Besides the various posts of Arthur Silber are this from Glenn Greenwald and this over at Crooks & Liars. The sum total of these posts is to dampen liberal and progressive enthusiasm for a chiange in the atmosphere of Washington. Based upon the idea that Cheney is somehow the dark and sinister puppetmaster of George Bush and his Administration, we are to believe that the Executive Branch will continue to operate as it has for the past five-and-a-half years, without regard to Constitutional checks on executive authority and the requirements of legislative oversight. In other words, these articles are suggesting, the election of a Democratically controlled Congress, and perhaps the most liberal Congress since the mid-1960's, if not since the New Deal, is meaningless because a member of the Administration holds the view that Presidential power, and Executive privilege trumps Congressional power. If so, why did we all work so hard, insist on getting out the vote, and celebrate when the change came?
Are we or are we not a democratic Republic? Do we operate under a rule of law or not? Was the exercise of the franchise irrelevant or not? We either accept that we have power now, and use that power towards the ends the electorate desires, or we crumple under the onslaught of Dick Cheney and his barking-cat mentality. I am, frankly, sick unto death of the fear so many have of this man. If indeed the Administration follows his lead and refuses to cooperate with any investigation or oversight COngress conducts, it will only succeed in hastening the day when impeachment proceedings arrive; we should not shirk our duty simply because, as of now, there seems little support for it. Provoking a Constitutional crisis is just the sort of thing holding Cheney's line will accomplish.
Or, we can accept the premise that the Executive will refuse to cooperate, and the Congressional Democrats will accede. If they do so, then the voters' trust in them was misplaced, and all the pundits in Washington - who have a record of spectacular error - may actually be correct about something.
In either case, we will still be faced with the question that titles this post? Do elections matter? If we are willing to grant that they do, part of that includes the part we must play in insisting the Democrats do the job they were elected to do. To quote Donald Rumsfeld (of all people), Democracy is hard. It isn't enough to just stick these folks in office and hope for the best. If they start to flag under the strain, we need to be their spines.
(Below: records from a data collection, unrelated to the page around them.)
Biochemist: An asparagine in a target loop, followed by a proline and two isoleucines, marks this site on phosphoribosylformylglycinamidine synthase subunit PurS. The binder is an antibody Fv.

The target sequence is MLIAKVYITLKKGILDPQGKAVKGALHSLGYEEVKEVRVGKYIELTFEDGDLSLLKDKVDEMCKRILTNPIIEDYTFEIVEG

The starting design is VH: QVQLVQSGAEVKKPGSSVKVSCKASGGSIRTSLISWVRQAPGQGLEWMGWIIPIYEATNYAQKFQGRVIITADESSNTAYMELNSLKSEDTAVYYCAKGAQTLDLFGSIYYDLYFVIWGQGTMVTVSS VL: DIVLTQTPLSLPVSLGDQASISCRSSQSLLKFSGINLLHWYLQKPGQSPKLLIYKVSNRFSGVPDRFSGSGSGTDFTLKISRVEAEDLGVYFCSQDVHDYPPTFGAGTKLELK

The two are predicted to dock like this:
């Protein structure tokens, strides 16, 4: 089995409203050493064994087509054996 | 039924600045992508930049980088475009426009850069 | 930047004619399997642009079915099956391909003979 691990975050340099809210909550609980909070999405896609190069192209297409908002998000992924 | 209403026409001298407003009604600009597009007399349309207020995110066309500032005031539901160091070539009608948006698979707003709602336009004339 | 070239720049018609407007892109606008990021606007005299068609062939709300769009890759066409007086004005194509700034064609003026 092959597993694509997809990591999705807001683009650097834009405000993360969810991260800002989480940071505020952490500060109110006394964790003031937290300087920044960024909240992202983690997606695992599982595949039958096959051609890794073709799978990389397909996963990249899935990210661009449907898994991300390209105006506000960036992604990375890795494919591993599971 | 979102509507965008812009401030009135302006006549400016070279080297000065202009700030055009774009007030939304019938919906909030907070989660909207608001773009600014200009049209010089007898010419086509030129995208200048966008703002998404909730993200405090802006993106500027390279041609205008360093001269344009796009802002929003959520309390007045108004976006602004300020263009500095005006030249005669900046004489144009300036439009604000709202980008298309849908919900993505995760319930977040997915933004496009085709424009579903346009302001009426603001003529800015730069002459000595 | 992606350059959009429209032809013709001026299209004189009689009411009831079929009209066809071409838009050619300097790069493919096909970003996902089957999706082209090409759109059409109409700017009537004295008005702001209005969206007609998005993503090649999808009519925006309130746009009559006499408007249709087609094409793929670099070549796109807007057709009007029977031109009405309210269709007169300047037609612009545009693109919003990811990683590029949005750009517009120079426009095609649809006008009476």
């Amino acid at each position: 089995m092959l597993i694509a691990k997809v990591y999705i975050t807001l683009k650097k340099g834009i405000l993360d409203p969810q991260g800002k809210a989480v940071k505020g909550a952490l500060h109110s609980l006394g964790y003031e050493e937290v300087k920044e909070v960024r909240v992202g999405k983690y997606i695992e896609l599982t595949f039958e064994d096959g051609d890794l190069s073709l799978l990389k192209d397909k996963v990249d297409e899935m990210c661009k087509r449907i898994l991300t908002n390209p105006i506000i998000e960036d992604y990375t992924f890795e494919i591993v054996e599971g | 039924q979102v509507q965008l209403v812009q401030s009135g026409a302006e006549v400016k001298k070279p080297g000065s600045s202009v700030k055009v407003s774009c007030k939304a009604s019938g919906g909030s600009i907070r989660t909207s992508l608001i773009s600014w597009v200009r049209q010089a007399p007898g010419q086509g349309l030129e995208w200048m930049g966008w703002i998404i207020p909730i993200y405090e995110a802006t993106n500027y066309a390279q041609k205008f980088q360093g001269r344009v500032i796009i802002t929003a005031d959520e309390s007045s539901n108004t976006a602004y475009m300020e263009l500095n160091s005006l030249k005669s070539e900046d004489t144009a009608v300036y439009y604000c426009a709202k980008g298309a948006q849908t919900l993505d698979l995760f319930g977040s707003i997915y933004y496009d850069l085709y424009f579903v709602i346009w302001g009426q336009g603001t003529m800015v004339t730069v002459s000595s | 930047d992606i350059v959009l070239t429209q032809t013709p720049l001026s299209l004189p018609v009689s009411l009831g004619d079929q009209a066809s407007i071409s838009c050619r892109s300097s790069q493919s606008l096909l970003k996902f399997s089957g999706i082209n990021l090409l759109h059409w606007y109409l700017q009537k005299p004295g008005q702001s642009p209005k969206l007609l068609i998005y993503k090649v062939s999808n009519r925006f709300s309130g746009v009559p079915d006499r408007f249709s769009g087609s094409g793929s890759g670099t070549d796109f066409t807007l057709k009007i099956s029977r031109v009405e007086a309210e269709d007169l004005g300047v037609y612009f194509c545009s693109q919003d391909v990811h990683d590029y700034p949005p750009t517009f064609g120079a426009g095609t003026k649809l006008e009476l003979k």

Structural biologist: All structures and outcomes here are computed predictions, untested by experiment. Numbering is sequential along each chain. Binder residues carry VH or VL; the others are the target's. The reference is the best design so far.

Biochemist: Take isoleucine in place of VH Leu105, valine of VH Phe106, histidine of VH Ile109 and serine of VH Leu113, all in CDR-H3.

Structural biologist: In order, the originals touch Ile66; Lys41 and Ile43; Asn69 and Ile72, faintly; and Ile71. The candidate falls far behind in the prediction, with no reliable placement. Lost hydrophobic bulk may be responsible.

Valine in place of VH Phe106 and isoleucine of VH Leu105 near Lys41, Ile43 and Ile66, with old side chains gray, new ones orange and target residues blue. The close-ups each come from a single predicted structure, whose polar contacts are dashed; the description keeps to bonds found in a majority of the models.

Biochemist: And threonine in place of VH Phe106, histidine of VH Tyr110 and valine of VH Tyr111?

If, however, we stand trembling before Cheney like we were on a hunting trip with him, then I guess the Constitution really is dead. If we put the person in office above the laws surrounding that office, we are a monarchy, or a dictatorship, or anything but the Republic we used to be. That failure, however, will rest with us. Not with the Democrats in office, who are ony as strong as the support they get from the voters.
We have to act as if elections matter. If need be, we need to teach Dick Cheney and George Bush and Alberto Gonzalez and Condoleeza Rice and John Yoo and all the rest of them that elections matter, even when they don't go the way they might like.